Veon puts its Russian operator Beeline up for sale
- International operator Veon has been in a tricky position since February
- It has operations in both Russia and Ukraine
- Its Russia business, Beeline, accounts for about half of its revenues
- But it has confirmed it is selling Beeline and exiting Russia
Veon, the international operator that runs networks in Asia and Eastern Europe, including Ukraine, has begun the process of selling Beeline, its business in Russia. The move is significant from a regional and political perspective but also from a business perspective for Veon because Beeline generates more than half of its group revenues and almost half of its earnings before interest, tax, depreciation and amortisation (EBITDA).

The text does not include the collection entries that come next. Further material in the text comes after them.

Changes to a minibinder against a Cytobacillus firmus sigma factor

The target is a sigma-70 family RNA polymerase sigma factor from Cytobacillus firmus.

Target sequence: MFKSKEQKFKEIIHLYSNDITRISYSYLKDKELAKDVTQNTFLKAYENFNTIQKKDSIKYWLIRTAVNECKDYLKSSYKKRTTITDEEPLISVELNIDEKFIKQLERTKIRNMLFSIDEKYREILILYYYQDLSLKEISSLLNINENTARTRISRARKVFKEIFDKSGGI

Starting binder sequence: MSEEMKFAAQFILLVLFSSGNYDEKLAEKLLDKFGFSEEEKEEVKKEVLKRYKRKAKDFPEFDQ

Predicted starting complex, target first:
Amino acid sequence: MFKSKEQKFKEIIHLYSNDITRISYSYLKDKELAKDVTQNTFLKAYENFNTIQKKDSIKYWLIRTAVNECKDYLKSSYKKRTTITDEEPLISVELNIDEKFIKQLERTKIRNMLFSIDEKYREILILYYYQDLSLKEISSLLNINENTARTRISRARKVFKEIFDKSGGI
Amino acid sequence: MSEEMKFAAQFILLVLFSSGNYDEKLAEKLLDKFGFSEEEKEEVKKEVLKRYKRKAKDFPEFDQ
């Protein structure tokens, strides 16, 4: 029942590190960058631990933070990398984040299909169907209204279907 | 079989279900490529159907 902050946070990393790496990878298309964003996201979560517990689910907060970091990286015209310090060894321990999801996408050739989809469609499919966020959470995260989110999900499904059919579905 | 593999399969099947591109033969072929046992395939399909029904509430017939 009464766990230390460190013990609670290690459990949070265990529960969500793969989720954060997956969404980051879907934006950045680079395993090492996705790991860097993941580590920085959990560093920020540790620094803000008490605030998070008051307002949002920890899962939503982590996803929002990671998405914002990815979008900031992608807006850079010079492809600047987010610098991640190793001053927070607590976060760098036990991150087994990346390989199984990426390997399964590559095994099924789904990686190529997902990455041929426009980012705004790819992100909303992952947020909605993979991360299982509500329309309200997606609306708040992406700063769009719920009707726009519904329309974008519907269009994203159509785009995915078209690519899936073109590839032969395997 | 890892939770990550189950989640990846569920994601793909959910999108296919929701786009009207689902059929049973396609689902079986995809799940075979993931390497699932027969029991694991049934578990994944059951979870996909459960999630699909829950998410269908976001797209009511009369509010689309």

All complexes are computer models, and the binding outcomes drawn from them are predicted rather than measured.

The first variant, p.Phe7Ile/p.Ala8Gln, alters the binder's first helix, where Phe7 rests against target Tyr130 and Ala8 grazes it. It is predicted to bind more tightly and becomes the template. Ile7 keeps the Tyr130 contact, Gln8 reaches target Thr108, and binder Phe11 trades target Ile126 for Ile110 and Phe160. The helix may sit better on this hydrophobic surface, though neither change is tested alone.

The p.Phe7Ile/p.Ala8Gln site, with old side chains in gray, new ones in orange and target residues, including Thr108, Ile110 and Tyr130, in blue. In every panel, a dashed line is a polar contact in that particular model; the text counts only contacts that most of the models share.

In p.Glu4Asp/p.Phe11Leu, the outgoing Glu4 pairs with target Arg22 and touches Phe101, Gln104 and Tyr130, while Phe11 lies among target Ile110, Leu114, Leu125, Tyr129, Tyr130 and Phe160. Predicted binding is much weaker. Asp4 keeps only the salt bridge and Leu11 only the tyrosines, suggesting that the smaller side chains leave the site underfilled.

The operator has struggled with the tension within its group operations since Russia’s invasion of Ukraine in late February, and has been figuring out how best to deal with the situation strategically without putting its staff in either country in jeopardy or leaving customers in either country cut off from vital services. There’s also the matter of how to deal with the situation financially, of course, which is important from a business continuity perspective because if Veon was to make a wrong move and destabilise the whole group, that could result in a negative outcome for all parties.

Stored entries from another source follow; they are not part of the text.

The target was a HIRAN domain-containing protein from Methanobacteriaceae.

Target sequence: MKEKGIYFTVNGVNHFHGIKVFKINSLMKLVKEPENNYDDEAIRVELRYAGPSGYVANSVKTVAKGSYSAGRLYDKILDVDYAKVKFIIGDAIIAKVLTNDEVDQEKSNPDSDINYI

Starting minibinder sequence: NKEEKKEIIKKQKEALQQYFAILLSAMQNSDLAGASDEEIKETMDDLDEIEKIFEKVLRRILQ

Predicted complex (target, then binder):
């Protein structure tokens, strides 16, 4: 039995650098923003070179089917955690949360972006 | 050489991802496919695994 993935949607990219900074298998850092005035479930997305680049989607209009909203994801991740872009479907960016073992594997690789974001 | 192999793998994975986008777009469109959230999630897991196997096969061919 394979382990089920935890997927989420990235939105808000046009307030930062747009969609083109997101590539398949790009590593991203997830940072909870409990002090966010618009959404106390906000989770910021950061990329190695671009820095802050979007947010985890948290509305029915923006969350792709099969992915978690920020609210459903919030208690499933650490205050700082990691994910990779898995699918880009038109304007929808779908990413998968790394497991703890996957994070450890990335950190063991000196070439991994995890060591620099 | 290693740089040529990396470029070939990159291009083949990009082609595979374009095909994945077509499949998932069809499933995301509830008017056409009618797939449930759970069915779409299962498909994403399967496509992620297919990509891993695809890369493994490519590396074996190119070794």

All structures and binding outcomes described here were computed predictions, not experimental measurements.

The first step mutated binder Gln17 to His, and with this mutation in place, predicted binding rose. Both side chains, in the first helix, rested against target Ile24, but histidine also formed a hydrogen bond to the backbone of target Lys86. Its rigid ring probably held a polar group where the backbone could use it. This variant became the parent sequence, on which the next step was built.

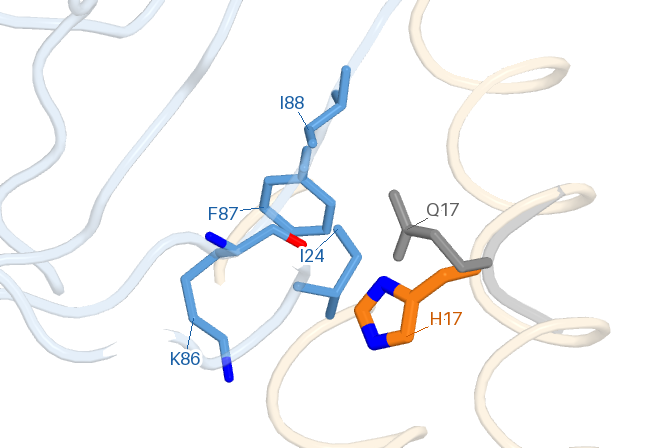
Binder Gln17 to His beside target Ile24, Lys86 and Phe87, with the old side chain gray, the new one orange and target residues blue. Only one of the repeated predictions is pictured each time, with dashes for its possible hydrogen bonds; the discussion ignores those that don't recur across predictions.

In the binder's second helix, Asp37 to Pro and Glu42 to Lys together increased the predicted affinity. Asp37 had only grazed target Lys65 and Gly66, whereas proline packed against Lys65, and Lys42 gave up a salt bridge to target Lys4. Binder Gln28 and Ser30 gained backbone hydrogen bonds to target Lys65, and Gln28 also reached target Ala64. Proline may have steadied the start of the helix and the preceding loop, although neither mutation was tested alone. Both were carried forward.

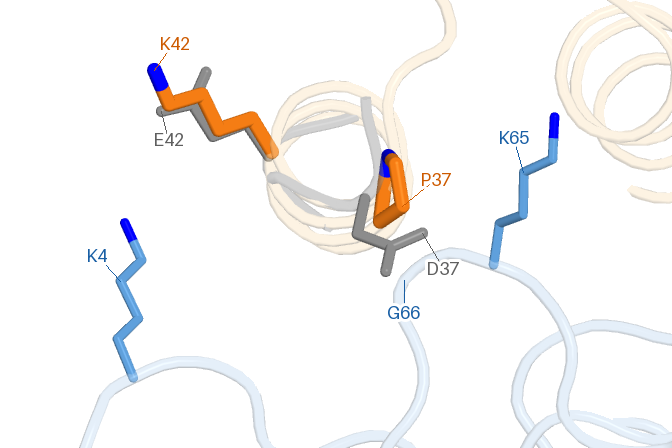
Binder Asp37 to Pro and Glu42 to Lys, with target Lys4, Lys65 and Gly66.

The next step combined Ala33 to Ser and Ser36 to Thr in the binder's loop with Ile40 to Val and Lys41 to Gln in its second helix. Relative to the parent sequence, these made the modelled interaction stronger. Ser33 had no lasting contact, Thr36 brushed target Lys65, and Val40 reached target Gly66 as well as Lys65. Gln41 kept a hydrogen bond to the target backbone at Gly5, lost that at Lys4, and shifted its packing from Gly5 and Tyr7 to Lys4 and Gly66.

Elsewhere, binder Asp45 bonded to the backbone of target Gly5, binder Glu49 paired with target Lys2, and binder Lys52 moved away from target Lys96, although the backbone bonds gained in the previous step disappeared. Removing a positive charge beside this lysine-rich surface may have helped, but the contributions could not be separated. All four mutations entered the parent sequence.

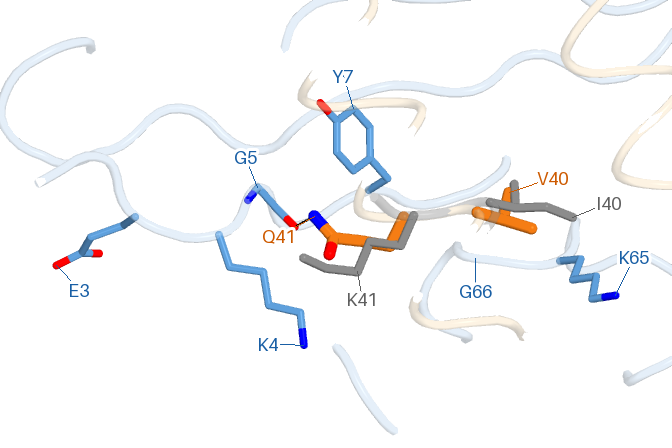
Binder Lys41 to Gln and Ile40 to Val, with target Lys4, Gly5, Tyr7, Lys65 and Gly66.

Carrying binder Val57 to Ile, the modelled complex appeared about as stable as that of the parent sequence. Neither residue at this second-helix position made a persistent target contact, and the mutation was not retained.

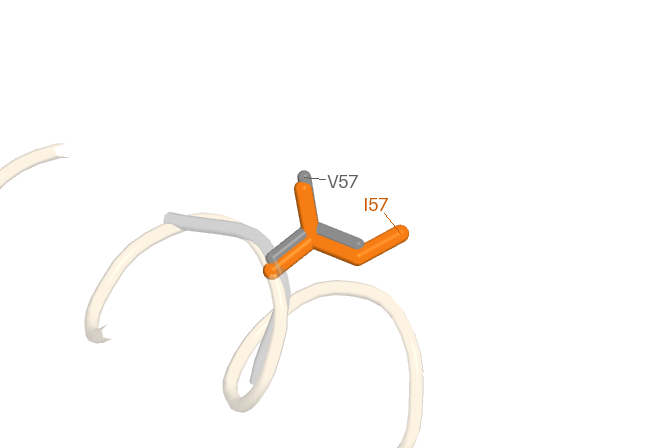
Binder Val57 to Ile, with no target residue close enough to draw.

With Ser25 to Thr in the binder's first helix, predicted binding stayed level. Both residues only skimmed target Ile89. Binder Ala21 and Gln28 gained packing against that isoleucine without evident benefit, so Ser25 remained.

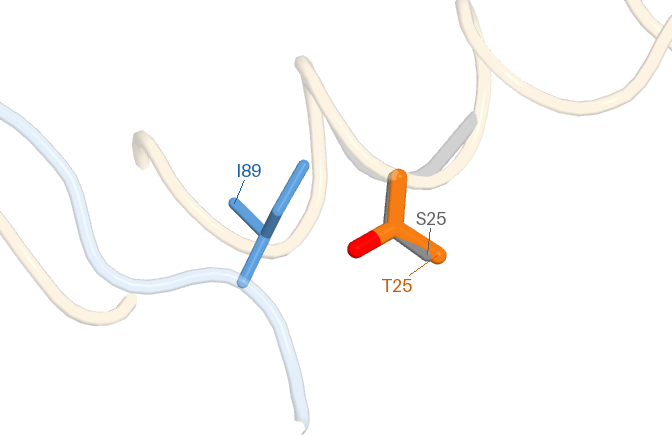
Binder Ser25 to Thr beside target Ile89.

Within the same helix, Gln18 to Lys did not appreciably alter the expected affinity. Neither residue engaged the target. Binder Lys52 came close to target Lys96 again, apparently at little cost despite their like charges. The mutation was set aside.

Now the company has made a clear decision to put Beeline up for sale. “Veon’s management is currently exploring options in an effort to ensure that an optimal outcome is achieved for all relevant stakeholders, including Veon, its Russian operations, its shareholders, its creditors, its customers and its employees working both in and outside of Russia,” the company noted in a statement issued on Wednesday morning.
Veon currently has operations in seven markets – Ukraine, Russia, Kazakhstan, Pakistan, Bangladesh, Uzbekistan and Kyrgyzstan – which, in total, have more than 200 million customers.
Beeline had almost 47 million mobile customers at the end of August this year, of which 26 million were 4G users. In the eight months to the end of August, Beeline generated revenues of 188.4bn Russian rubles (US$2.7bn at the time those revenues were reported in mid-September) and EBITDA of $1.11bn.
Quite what the valuation for a business in Russia would be right now is hard to estimate.
Veon’s total group operations generated revenues of $5.23bn and EBITDA of $2.3bn for that eight-month period, so selling off Beeline will effectively halve the size of Veon’s business.
In the same period, Veon’s operation in Ukraine, Kyivstar, generated revenues of $675m and EBITDA of $413m from its 26 million customers. But Veon has shown much support for Kyivstar and the Ukrainian population since the invasion by Russia, including the launch of a digital health service available to anyone in the country – see Veon’s Kyivstar to offer digital health service to all Ukrainians.
The announcement of the planned sale was received positively by the financial markets. Veon’s share price, which has taken a hammering since Russia’s invasion of its neighbour, losing more than 70% of its value, was up by more than 14% in early trading on Wednesday to $0.40. But it still has a long way to go to meet the requirements of the Nasdaq exchange, which has given Veon until 3 April 2023 to comply with the minimum share price requirement of remaining as a listed company.
In a way, Veon, which earlier this year sold its Djezzy operation in Algeria for $682m, had signalled last month that its strategic attention had switched to its other markets when, in a letter from the CEO Kaan Terzioğlu to shareholders, it noted that it was “well positioned to continue its strategy of developing our digital operator business in our high-growth markets (Pakistan, Bangladesh, Kazakhstan, Uzbekistan and Kyrgyzstan), and we plan to advance these investments in the coming years.
“With our strategic focus on expanding our digital operator business, these geographies represent significant opportunities for growth beyond what can be achieved in more mature markets. Pakistan and Bangladesh, for example, have the largest populations in Asia outside of China and India, but are forecast to grow significantly faster between now and 2035, according to the World Bank,” he added. “These rising populations represent potential growth in our customer base in markets where Veon operating companies (OpCos) have established themselves as leading providers of converged connectivity services and digital offerings in adjacent sectors. In addition to population increases, International Monetary Fund forecasts show continued GDP growth across all the Asian economies where Veon OpCos are present.”
If Veon can sell Beeline, it will have additional liquidity to see out its strategy in these markets, as well as better balance its books, which currently carry more than $5bn in net debt.